Giap sa di toccare un tasto sensibile per il suo popolo. La sensibilità ambientale ha attecchito di recente, e da solo questo argomento non basterebbe. Ma la diffidenza verso i cinesi ha radici profonde nella storia nazionale. Per un millennio il Vietnam fu insidiato dall' influenza dell' Impero celeste. Più di recente, nel 1979 dovette resistere all' invasione militare voluta da Deng Xiaoping, deciso a "castigare" il Vietnam per la sua ostilità ai khmer rossi filocinesi in Cambogia. Gli altipiani centrali sono popolati da minoranze etniche in pericolo. La penetrazione del capitalismo cinese può scardinare delicati equilibri demografici.

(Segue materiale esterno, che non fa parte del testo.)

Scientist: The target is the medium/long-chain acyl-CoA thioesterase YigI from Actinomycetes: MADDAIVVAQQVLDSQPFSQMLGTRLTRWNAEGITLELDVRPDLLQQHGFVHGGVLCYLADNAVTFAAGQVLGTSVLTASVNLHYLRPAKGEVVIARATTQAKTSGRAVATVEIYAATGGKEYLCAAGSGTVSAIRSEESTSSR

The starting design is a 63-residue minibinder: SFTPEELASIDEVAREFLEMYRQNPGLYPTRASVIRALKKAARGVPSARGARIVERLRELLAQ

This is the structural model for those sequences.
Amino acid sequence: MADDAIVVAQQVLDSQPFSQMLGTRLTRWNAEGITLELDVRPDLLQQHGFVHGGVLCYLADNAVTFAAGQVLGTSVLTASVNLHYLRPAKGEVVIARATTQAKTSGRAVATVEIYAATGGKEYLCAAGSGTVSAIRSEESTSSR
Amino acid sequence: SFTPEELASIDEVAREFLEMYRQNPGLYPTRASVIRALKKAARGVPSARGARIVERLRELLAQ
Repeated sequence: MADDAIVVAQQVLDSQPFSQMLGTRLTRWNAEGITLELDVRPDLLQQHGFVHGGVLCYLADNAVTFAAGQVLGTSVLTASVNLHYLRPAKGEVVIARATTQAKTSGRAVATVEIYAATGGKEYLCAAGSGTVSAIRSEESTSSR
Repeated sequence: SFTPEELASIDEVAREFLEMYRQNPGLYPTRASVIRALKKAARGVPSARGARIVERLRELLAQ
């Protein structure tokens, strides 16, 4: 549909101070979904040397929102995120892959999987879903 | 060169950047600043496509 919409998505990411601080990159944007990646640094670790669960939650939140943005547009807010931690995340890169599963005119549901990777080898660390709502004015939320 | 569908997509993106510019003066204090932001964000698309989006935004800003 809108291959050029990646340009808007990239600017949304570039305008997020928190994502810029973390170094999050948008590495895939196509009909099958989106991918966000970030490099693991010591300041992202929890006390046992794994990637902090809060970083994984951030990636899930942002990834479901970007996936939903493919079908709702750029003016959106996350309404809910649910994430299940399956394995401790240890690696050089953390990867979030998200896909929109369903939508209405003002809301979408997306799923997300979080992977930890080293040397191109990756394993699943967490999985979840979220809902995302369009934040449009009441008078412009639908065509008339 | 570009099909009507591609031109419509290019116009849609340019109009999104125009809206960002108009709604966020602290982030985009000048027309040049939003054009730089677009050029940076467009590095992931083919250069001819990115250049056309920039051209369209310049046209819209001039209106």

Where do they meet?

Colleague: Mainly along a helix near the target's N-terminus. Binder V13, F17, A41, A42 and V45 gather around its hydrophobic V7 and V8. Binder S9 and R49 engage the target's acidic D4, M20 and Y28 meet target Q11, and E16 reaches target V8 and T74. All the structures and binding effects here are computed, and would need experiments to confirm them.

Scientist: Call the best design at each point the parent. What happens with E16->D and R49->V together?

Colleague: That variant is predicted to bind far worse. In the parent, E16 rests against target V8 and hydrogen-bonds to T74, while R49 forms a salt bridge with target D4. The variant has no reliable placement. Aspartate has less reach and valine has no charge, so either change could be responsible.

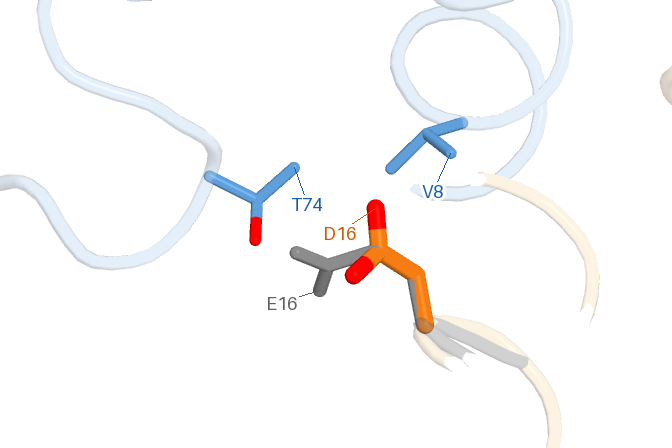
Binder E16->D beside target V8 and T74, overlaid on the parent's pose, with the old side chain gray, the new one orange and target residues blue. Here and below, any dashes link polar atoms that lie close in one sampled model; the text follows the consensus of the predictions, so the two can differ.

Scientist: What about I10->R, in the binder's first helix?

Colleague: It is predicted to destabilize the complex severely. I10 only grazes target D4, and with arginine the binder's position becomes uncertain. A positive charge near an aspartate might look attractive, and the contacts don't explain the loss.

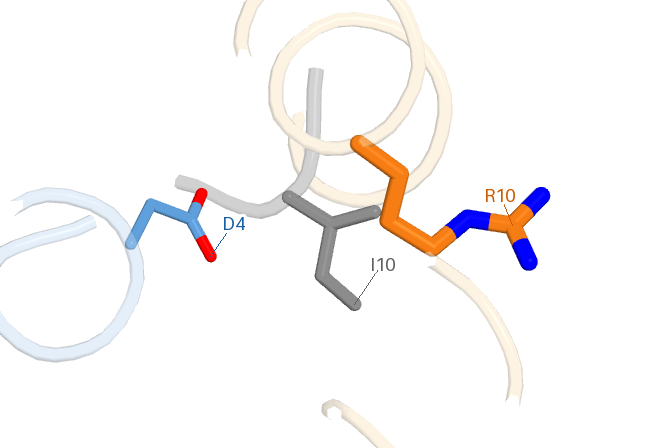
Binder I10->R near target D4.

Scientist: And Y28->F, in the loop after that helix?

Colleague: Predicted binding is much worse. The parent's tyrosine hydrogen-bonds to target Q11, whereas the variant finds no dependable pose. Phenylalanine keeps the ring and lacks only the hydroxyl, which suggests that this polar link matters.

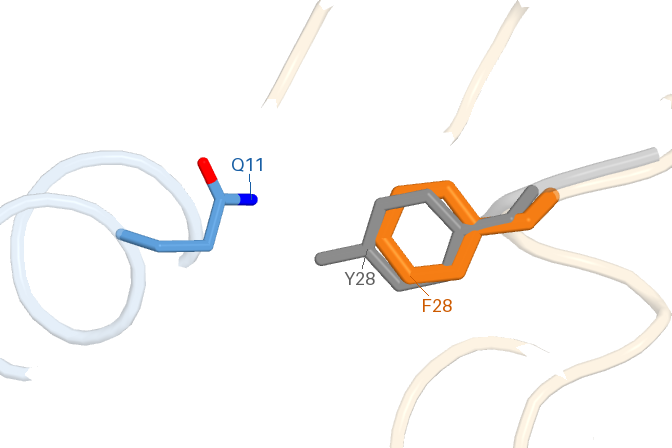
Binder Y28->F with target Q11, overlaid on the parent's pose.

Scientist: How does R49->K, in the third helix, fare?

La Chinalco, secondo le abitudini delle grandi imprese di Pechino, porterebbe con sé migliaia di operai e manager cinesi. Un'invasione pacifica, sostenuta dal potere del denaro, ma ugualmente odiosa per il vecchio eroe di guerra.
La sortita di Giap ha avuto effetti miracolosi. Ha dato coraggio ad altre voci di dissenso, in una società civile che si modernizza velocemente. Facendosi scudo del generale 97enne, sono usciti allo scoperto 135 accademici, economisti e scienziati. Hanno firmato anche loro un appello al governo, con toni duri verso la Cina: «La Repubblica Popolare ha una fama sinistra per i disastri ambientali che sta provocando».
Cementati da un forte spirito d' indipendenza nazionale, si mobilitano contro lo scempio della bauxite gli ambienti più diversi: reduci di guerra e giovani ambientalisti, monaci buddisti e comunità cattoliche. La censura non è onnipotente, fioriscono i blog in un paese che ha già 20 milioni di utenti Internet su 89 milioni di abitanti. Grazie a Giap, viene a galla la crisi di consenso verso un modello di sviluppo che sembrava vincente.
Negli ultimi anni il Vietnam era avviato a diventare una piccola Cina, con una fiorente economia di mercato pilotata da un regime illiberale. Gli investimenti stranieri sono affluiti in abbondanza. Hanoi ha ottenuto nel 2007 l'ingresso nell' Organizzazione mondiale del commercio. Ma la recessione globale lascia il segno, nel 2009 il Fondo monetario internazionale prevede che il Pil vietnamita scenderà del 5 per cento.
Il fascino del modello cinese subisce una battuta d' arresto: soprattutto se i dividendi del saccheggio di risorse naturali finiscono direttamente a Pechino.